On Friday, 18 December 2020 at 23:43:30 UTC+2, Vir Campestris wrote:
> On 18/12/2020 13:05, Richard Damon wrote:
> > Doesn't seem that surprising to me. You named two different functions
> > with the same name so you should expect an issue. Now, being templates,
> > the system is more apt to not detect the problem and report the issue.
> If I named two different ordinary functions the same I'd expect the
> linker to object.

It is groundless expectation as [basic.def.odr] "Every program shall contain
exactly one definition of every non-inline function or variable that is odr-used
in that program outside of a discarded statement, no diagnostic required.
...
An inline function or variable shall be defined in every translation
unit in which it is odr-used outside of a discarded statement."

> With template instantiations it optimises one away - based purely on the
> signature, not the content. I suppose it would be too hard to check the
> content.

Compiler vendors do very lot of things that are hard and not required,
but programmers are still expected to pay attention to what is their
fault and what compilers are not required to diagnose.

[Vir Campestris]

Just FYI the reason this one bit me is that I was cleaning up some code
being built for several platforms. What it used to do (and does again;
I've given up at least for now) is have a base class with one derived
class compiled in for each platform. We've got a company policy of
moving to run-time dynamic behaviour where in cases like this all the
classes exist, and the correct derived one is instantiated at runtime.

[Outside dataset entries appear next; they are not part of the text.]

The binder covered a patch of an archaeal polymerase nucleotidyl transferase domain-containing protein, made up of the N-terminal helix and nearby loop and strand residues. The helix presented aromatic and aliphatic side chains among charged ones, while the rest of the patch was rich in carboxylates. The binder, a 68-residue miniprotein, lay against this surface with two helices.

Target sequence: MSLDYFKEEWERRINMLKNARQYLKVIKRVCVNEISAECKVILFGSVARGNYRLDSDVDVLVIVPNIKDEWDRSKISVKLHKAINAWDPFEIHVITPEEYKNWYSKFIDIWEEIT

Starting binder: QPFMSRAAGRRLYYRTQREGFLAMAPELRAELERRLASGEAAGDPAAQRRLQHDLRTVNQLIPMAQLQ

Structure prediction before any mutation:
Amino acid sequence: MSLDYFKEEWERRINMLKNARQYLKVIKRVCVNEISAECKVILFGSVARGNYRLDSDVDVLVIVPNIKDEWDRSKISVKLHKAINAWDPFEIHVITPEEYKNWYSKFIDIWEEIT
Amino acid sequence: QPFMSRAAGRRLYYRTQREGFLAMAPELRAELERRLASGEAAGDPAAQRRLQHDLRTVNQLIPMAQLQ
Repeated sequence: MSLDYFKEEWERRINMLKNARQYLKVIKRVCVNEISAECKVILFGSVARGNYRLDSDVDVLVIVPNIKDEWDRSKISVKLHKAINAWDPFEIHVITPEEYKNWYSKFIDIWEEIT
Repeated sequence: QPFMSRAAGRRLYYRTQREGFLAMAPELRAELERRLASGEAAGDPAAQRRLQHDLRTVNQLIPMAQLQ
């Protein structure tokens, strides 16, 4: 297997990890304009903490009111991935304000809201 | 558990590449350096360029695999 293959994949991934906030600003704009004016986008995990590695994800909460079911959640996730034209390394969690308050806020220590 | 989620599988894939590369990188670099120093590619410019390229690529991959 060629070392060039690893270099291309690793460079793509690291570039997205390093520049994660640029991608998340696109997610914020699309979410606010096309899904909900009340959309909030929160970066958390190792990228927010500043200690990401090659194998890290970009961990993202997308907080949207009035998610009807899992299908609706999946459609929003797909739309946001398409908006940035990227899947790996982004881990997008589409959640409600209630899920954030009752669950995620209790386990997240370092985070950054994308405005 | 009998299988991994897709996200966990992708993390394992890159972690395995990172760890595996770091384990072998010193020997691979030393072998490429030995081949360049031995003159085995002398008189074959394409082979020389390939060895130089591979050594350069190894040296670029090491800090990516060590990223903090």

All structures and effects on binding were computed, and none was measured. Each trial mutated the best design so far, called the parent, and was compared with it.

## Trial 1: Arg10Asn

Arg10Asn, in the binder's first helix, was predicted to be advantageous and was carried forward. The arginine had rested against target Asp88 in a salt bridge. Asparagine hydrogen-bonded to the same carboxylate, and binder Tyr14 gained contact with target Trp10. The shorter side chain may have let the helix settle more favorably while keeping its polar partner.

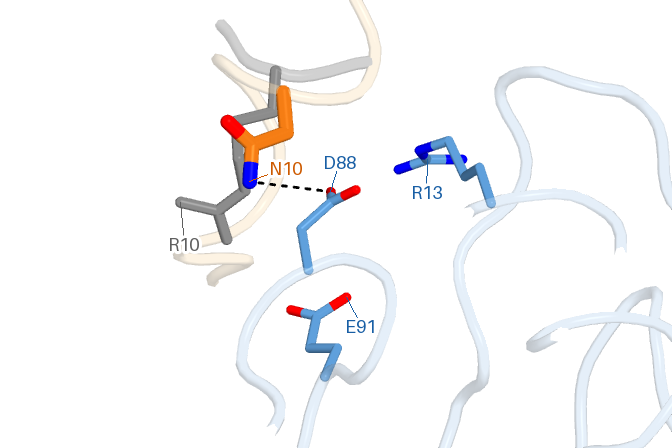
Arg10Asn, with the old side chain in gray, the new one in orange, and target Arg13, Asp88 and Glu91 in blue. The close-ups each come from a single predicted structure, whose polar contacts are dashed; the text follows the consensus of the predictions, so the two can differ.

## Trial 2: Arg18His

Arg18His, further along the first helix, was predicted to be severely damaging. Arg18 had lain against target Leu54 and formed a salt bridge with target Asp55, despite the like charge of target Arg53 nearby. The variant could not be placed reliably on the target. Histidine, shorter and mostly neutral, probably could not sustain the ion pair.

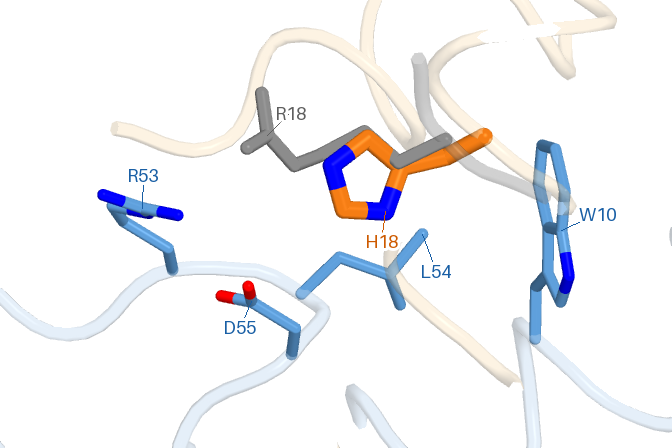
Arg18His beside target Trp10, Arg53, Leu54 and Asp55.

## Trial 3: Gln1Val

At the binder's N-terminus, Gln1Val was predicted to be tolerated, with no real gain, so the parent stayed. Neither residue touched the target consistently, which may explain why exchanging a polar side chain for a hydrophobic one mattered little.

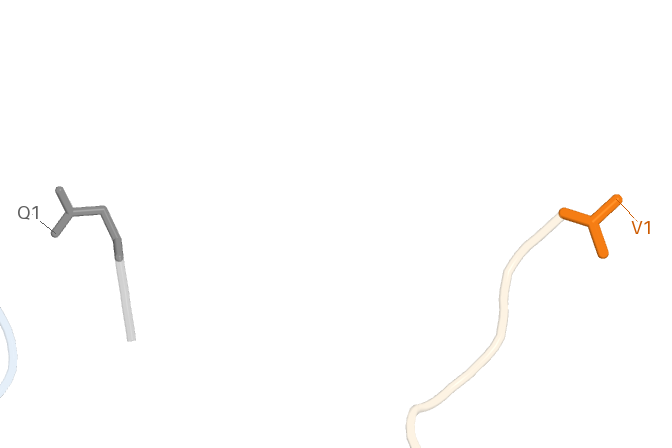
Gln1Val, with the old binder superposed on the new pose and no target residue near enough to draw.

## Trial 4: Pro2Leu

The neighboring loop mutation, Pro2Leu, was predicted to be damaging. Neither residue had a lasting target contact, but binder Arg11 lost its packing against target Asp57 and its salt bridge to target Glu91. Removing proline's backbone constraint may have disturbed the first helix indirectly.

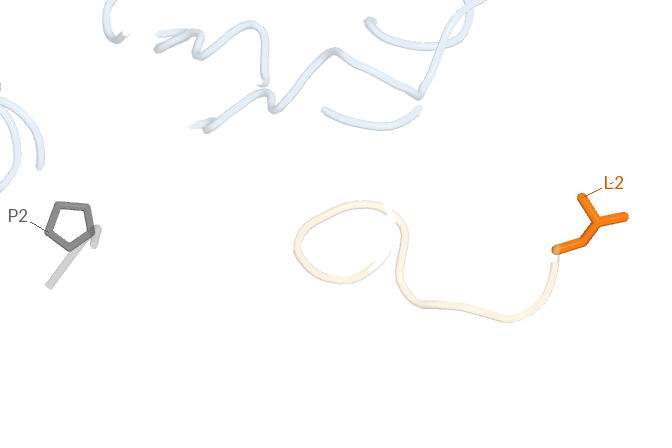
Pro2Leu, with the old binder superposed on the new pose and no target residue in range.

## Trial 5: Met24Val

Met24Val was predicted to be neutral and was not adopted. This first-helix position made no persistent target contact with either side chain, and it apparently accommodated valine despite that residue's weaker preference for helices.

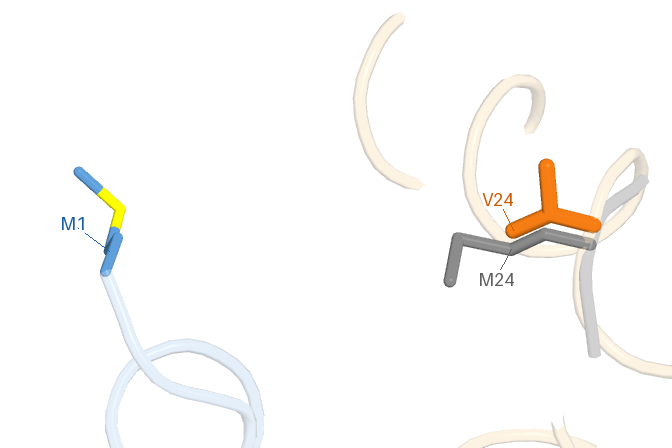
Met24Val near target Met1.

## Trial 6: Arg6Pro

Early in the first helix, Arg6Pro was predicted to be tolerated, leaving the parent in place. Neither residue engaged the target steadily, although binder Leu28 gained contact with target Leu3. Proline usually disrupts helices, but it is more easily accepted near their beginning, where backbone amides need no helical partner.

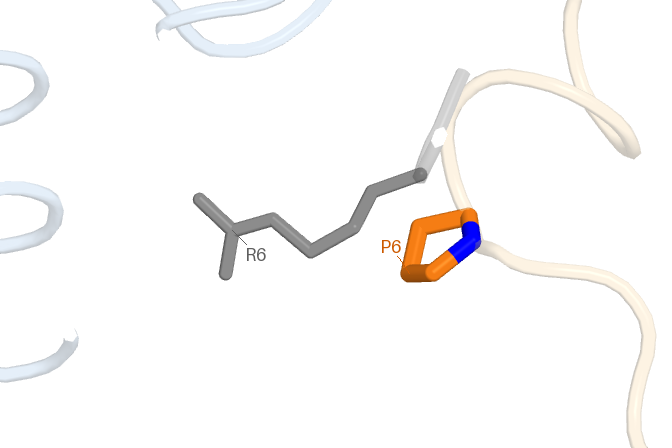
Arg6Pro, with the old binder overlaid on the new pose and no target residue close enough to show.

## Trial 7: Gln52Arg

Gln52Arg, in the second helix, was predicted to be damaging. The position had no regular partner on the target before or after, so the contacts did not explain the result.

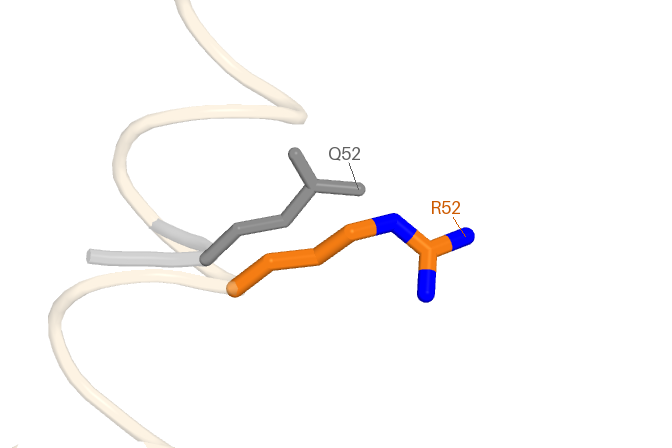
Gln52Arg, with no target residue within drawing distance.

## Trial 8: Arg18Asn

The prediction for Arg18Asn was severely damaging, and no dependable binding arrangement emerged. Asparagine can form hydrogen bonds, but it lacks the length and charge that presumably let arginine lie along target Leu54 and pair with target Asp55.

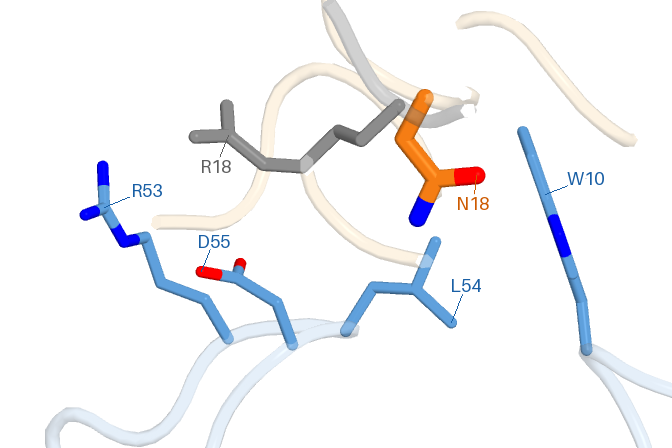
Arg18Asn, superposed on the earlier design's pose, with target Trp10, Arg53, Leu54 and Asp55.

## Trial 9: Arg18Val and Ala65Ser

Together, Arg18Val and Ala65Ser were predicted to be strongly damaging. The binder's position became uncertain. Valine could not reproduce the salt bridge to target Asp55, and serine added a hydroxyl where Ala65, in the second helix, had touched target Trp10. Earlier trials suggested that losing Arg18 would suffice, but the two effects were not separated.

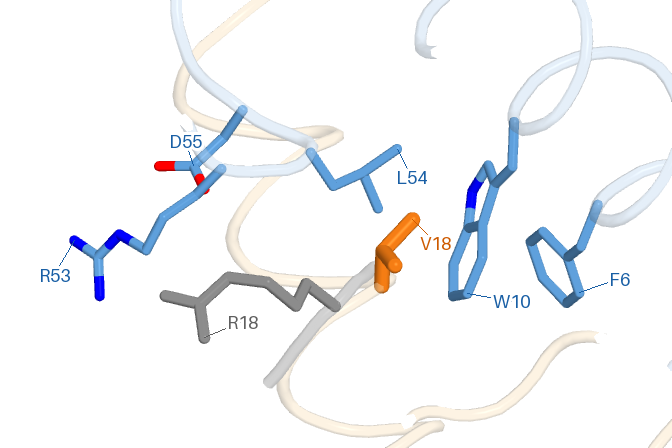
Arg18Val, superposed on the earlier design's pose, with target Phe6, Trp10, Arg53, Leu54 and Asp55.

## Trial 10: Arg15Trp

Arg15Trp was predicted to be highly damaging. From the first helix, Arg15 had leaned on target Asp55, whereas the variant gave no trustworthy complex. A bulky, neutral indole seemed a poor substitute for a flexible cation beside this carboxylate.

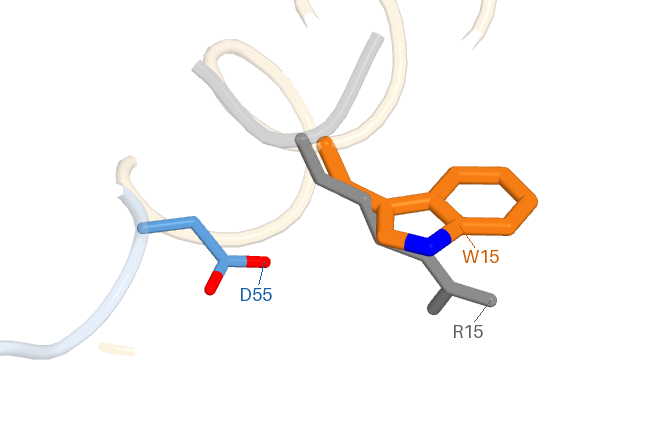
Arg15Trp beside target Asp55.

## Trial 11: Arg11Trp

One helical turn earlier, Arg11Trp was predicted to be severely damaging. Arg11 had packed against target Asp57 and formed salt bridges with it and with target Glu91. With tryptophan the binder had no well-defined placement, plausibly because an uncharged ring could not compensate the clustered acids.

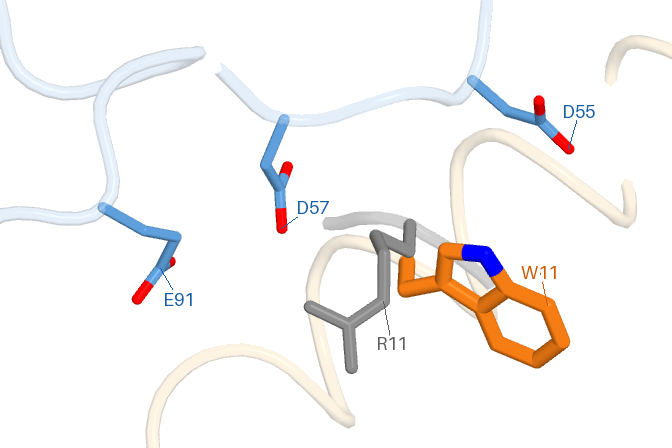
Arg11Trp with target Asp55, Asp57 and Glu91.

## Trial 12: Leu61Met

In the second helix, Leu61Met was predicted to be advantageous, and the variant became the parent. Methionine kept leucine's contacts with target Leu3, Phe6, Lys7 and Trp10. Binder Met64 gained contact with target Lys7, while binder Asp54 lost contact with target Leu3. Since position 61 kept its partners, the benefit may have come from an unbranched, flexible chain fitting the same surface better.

The derived class files contain definitions of operator>> to read some
config data in - but not for the class itself, but for one of the member
data types.

That's OK, except that under the hood the way this is called is to use
lexical_cast (not Boost's, but something similar) to convert a config
line into the data type. And internally that calls the operator>> that
is in scope at the time the lexical_cast function was called.

It wasn't obvious that this is what was going wrong until I put trace in
place, and ran it on one of the platforms that was hitting the problem.
The serialisation failed, and it then used default data rather than
complaining.

Andy

[Öö Tiib]

Odd desire. Platform to what we compile is known compile time so
making it run-time dynamic feels absurd waste.

> The derived class files contain definitions of operator>> to read some
> config data in - but not for the class itself, but for one of the member
> data types.

Sometimes dynamic polymorphism is used only to improve
testability. Through polymorphic interface it is easy to inject
dummies, fakes, simulators and mocks for testing. Virtual calls
are fine anywhere but in rare most performance-critical
places.

But that does not mean that all such alternatives may be really
compiled into whole product. That is error if done.
Also the interface of dynamic polymorphism being more elegant
does not mean that static polymorphism should not be used.

> That's OK, except that under the hood the way this is called is to use
> lexical_cast (not Boost's, but something similar) to convert a config
> line into the data type. And internally that calls the operator>> that
> is in scope at the time the lexical_cast function was called.
>
> It wasn't obvious that this is what was going wrong until I put trace in
> place, and ran it on one of the platforms that was hitting the problem.
> The serialisation failed, and it then used default data rather than
> complaining.

Yes added (unneeded) complexity and tricks can always result with
added chances of bugs and other confusion. What is decided compile
time can be also diagnosed compile time. Compile time diagnosed
issues are cheapest to fix. Compiling for all supported platforms
takes time but for that there is continuous integration.